I don’t remember any of this. What I do remember is the Dennis the Menace comic books in the children’s room. I wasn’t really reading yet, just a few words here and there, but I must have gotten someone to read them to me so many times that I could infer the words from the pictures. Probably my mother. She told me she visited every day, although again I have no memory of that either.

Maybe they made such an impression because I’d never seen comic books before. But I remember spending hours with them, not caring how many times I’d read them before, losing myself in whatever scheme Dennis was trying to pull this time, what Mr. Wilson was saying about how badly the Mitchells were raising their child. The simple explanations of complex things that Dennis gave Joey, which even at six I realized were the wrong explanations, the tree house where Dennis spent his time. I have no memory of doctors, nurses, blood tests, heart monitors, hospital food, plastic sheets, but these things are still clear to me. 

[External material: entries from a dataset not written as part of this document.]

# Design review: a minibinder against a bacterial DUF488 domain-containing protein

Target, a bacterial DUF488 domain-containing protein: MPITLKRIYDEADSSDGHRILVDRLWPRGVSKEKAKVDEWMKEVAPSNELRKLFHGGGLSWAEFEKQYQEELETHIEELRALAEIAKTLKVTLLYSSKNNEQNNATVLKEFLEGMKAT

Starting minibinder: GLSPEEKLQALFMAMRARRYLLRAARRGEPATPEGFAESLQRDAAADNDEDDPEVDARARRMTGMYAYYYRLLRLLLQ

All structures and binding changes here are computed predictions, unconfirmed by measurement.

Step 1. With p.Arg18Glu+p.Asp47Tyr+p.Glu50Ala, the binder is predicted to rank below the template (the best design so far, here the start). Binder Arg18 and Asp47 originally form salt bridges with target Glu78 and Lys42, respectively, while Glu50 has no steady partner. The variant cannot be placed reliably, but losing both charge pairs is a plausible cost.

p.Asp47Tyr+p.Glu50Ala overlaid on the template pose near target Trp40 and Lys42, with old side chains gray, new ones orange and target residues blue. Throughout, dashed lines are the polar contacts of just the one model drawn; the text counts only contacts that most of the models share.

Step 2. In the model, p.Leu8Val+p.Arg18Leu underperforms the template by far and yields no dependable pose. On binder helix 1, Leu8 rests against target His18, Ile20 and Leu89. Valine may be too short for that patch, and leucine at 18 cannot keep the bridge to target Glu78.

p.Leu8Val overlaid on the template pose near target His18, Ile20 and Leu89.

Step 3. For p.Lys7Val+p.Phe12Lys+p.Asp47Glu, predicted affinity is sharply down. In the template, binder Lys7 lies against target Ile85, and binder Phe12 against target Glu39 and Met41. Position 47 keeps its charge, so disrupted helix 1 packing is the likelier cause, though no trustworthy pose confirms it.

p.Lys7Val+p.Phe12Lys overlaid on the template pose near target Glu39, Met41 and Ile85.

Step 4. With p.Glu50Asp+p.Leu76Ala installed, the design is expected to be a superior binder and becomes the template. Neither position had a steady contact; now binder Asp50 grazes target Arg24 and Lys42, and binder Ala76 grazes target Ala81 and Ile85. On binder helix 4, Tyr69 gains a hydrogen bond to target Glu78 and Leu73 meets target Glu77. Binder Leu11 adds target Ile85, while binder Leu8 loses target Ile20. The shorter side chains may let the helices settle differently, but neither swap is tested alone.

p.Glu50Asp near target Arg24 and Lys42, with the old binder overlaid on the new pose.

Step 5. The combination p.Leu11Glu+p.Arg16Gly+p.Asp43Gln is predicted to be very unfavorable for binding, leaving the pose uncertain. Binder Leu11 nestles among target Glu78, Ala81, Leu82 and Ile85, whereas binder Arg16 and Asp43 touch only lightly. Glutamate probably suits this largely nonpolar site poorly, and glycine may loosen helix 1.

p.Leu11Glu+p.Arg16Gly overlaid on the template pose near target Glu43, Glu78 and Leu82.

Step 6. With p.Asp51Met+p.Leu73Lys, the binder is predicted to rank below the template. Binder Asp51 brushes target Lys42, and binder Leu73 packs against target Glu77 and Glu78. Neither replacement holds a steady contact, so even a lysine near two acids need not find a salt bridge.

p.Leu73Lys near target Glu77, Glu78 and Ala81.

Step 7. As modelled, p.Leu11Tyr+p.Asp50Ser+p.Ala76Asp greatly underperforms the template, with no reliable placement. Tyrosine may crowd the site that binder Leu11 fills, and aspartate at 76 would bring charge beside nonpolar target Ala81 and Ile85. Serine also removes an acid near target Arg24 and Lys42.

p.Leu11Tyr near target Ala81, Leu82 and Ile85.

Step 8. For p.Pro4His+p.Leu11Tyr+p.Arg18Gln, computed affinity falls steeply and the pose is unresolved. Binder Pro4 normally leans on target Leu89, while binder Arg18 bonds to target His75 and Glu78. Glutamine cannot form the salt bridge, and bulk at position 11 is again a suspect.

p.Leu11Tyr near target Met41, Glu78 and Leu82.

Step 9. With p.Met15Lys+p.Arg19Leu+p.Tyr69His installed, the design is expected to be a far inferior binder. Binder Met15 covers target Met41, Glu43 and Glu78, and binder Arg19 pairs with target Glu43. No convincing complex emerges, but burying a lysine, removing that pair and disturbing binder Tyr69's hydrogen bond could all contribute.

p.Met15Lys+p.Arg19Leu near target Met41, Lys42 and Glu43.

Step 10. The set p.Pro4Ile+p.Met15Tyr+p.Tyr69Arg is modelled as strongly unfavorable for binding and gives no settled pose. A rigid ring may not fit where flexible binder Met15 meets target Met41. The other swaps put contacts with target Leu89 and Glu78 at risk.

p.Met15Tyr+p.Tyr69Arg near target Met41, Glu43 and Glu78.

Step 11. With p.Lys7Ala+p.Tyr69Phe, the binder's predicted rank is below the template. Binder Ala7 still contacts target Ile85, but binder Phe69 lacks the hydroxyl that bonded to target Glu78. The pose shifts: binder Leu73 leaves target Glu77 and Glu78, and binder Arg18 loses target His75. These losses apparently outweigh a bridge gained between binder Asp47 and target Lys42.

The idea to make the scrapbooks came from one of the comic books itself. The story had something to do with Dennis going to visit a sick friend in the hospital, and at the end there was a “Hey, kids” type of page where the Dennis the Menace writer, Hank Ketchum, suggested that a good way to help out sick kids was to cut Dennis the Menace comics out of the daily paper, glue them on pieces of paper, string the pages together into a book, and then donate the book to your local hospital. 

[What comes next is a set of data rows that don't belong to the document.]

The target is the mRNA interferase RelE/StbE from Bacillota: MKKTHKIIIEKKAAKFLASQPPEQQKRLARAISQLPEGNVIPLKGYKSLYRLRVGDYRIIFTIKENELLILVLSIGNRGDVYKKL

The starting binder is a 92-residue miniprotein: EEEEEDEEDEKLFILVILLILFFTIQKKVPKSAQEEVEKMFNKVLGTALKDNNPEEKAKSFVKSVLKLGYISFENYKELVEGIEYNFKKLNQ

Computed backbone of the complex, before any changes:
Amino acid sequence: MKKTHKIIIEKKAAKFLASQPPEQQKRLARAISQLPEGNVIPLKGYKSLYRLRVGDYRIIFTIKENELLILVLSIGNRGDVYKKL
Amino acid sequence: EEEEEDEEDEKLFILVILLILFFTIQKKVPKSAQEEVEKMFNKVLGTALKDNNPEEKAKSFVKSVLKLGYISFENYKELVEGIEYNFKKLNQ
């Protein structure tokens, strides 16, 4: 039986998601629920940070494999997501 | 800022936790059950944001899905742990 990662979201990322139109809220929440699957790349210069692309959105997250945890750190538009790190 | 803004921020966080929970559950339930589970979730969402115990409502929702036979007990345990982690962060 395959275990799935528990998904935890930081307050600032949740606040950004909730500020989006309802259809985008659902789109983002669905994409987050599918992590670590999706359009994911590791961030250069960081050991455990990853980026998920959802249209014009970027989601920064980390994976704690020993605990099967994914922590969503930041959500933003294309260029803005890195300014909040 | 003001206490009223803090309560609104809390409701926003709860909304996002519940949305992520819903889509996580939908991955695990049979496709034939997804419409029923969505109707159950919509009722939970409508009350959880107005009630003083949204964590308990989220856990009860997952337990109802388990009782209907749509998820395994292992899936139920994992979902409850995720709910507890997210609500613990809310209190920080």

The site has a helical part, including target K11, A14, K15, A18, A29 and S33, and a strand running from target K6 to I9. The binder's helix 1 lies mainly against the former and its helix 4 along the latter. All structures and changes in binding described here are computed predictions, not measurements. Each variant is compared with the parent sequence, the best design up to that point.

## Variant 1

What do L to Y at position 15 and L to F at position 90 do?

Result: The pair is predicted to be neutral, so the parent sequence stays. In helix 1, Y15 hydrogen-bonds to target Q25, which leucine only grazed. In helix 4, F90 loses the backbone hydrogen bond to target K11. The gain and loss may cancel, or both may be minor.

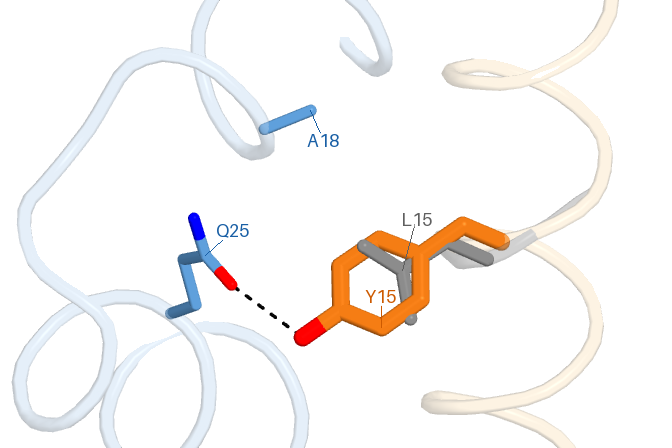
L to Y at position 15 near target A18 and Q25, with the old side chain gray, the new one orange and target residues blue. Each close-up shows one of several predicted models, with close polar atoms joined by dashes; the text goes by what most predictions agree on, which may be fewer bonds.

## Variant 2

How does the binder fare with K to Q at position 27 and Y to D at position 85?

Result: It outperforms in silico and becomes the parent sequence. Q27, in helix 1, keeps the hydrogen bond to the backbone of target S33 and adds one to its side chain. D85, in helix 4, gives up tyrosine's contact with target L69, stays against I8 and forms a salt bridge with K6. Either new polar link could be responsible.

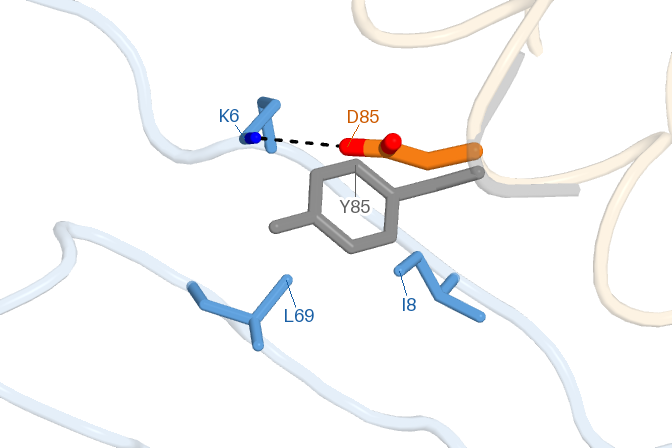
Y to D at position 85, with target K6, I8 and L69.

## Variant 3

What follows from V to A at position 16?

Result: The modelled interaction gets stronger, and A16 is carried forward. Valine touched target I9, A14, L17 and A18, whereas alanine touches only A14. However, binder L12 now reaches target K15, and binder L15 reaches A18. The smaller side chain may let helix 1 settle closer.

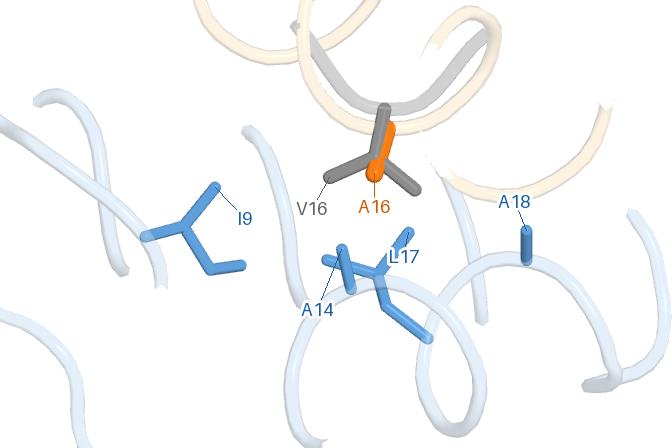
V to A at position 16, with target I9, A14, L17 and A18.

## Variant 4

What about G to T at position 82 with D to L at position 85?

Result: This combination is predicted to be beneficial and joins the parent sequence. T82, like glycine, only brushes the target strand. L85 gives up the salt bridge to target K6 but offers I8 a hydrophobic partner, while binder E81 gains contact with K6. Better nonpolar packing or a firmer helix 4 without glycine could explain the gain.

It probably wouldn’t have made much of an impression if I hadn’t known there was a huge pile of newspapers in one of the hospital storage rooms, waiting to get thrown away. I’d noticed it one day when they were wheeling me down there for one test or another. 

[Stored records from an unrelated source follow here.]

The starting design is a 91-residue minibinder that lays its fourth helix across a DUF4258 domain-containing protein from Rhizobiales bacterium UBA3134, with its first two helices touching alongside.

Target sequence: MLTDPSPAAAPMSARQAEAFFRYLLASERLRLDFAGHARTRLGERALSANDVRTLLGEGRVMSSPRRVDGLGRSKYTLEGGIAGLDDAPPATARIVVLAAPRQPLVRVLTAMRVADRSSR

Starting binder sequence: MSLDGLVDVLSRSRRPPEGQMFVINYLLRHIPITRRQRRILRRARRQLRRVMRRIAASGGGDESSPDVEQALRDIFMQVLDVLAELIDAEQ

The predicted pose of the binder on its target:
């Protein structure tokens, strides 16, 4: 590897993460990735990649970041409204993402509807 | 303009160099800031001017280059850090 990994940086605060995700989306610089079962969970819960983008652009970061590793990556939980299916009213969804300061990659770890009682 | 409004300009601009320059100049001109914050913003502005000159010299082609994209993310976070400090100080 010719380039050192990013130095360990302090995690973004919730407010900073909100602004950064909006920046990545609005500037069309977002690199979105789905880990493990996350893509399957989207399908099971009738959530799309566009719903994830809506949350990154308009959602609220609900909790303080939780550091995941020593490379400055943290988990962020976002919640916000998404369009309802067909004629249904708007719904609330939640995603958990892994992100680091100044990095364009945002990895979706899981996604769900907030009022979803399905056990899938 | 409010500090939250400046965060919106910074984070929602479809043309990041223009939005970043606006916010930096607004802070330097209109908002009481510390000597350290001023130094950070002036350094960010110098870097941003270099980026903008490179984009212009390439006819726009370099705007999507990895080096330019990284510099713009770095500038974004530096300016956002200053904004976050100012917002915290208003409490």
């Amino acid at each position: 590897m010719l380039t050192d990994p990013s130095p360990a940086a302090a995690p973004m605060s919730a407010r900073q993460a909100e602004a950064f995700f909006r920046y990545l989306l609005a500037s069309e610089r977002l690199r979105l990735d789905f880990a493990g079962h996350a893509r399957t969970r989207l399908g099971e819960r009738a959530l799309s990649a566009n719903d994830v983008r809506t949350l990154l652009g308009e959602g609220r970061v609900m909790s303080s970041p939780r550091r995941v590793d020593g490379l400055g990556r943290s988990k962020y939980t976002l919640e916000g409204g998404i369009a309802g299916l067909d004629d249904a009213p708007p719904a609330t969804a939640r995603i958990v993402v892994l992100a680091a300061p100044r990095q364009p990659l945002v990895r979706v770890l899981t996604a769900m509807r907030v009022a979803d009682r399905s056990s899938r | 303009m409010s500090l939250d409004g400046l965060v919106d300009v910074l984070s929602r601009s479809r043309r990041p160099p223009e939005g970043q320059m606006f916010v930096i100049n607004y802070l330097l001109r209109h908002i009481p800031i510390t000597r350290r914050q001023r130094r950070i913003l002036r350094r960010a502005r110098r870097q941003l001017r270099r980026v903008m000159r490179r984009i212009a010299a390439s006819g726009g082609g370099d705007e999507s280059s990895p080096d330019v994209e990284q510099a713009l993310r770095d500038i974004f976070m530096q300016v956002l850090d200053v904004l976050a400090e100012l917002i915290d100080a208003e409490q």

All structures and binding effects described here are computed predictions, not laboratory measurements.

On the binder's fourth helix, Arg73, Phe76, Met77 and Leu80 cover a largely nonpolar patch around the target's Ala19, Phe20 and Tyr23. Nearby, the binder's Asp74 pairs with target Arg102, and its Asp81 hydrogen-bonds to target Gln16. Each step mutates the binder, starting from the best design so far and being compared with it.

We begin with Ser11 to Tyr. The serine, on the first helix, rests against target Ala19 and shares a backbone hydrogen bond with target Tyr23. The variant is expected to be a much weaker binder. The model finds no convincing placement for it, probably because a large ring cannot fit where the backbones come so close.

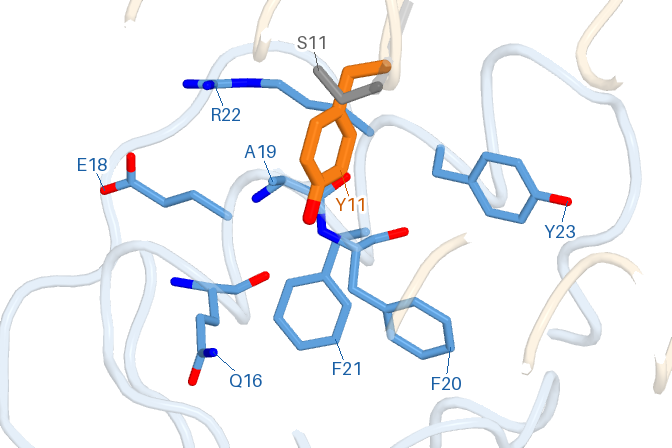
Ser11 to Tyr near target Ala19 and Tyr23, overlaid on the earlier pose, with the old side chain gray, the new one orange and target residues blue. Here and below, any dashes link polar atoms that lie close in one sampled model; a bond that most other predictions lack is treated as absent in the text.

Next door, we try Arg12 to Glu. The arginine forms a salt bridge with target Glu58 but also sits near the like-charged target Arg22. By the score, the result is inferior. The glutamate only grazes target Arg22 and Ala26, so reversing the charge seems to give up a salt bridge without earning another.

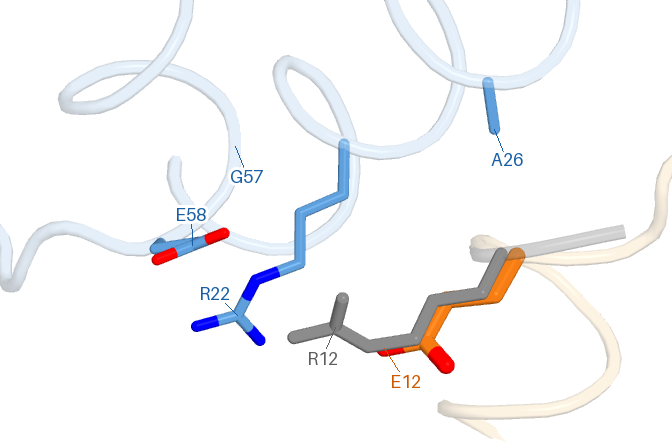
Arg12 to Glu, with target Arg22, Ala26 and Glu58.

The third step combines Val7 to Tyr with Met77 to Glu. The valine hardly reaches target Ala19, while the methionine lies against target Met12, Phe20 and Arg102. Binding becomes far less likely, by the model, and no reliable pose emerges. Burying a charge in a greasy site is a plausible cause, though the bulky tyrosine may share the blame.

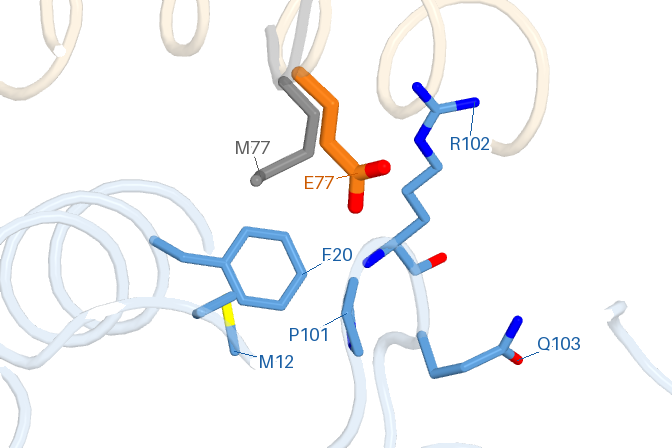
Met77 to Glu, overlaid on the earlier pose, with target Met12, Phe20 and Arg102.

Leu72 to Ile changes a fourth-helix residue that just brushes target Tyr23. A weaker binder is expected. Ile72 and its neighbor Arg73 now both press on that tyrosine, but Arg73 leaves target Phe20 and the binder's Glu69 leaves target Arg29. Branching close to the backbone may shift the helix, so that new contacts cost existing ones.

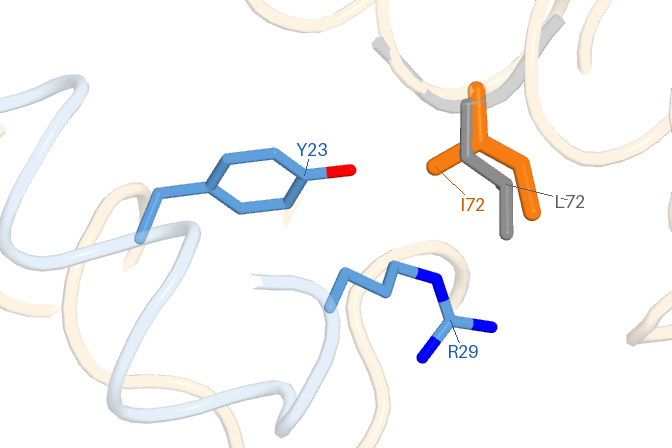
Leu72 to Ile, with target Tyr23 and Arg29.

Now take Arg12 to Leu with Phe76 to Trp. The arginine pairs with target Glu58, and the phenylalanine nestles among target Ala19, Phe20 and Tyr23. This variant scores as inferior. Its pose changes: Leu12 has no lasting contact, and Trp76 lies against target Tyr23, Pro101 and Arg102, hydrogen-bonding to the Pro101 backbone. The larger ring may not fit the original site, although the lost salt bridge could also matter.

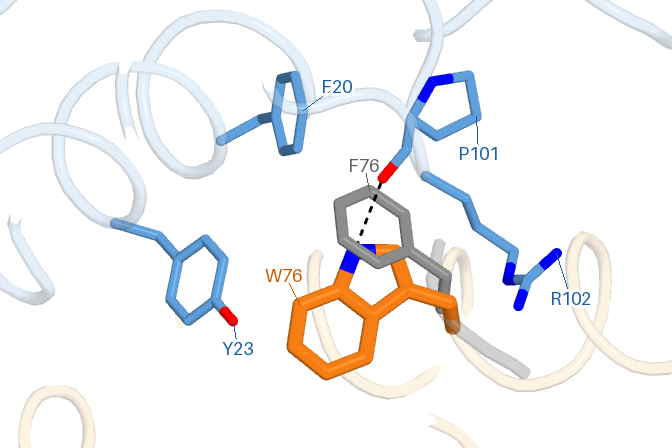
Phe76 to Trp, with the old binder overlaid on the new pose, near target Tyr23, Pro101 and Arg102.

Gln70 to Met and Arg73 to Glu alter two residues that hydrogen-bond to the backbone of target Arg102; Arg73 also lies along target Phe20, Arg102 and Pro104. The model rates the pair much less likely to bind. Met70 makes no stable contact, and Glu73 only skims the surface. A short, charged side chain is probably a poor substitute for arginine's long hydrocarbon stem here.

I asked a nurse if I could go down and look at them. Who was going to say no to a six year old with rheumatic fever? And sure enough, our local paper, the Times Herald, carried the big one-panel Dennis the Menaces every weekday. 

Construction paper, scissors, glue, string appeared: again, probably my mother. Every morning I went down to the storage room, collected up another 10 or 15 pages with comics on them and brought them up to the children’s room. There, I cut out the Dennis the Menace panels and pasted them onto the paper and punched holes and strung the pages together with twine. 

I got very good at it. I could cut on an exact line, and use just enough glue so the paper didn’t bubble up. I learned to tie a knot in the string, and learned the letters so I could write “Dennis the Menace” on the title page.

I’m sure the nurses loved the first book I made. I’m sure they patted my head and said how thoughtful it was to try to make some sick child happy and behind my back commented on how poignant it was for me to be making these books to make sick children happy when I was a sick child myself. I’m sure by the fifth or sixth book they were a less enthusiastic, and by the tenth were starting to consider the scrapbooks eyesores that were taking up valuable shelf space in the children’s room. I definitely made at least ten of them. I wouldn’t be surprised if it was closer to twenty, because I know I worked on them every day.

Again, I have no memory of the reaction to the scrapbooks. I remember creating them. I remember leaving them in the children’s room. And I remember for years afterward, whenever we passed the hospital on the way to our always anxious visits to Van Zandt’s office for my checkups, I’d think of them, and wonder if they were still there, cheering up some other sick kid. I liked to believe they were.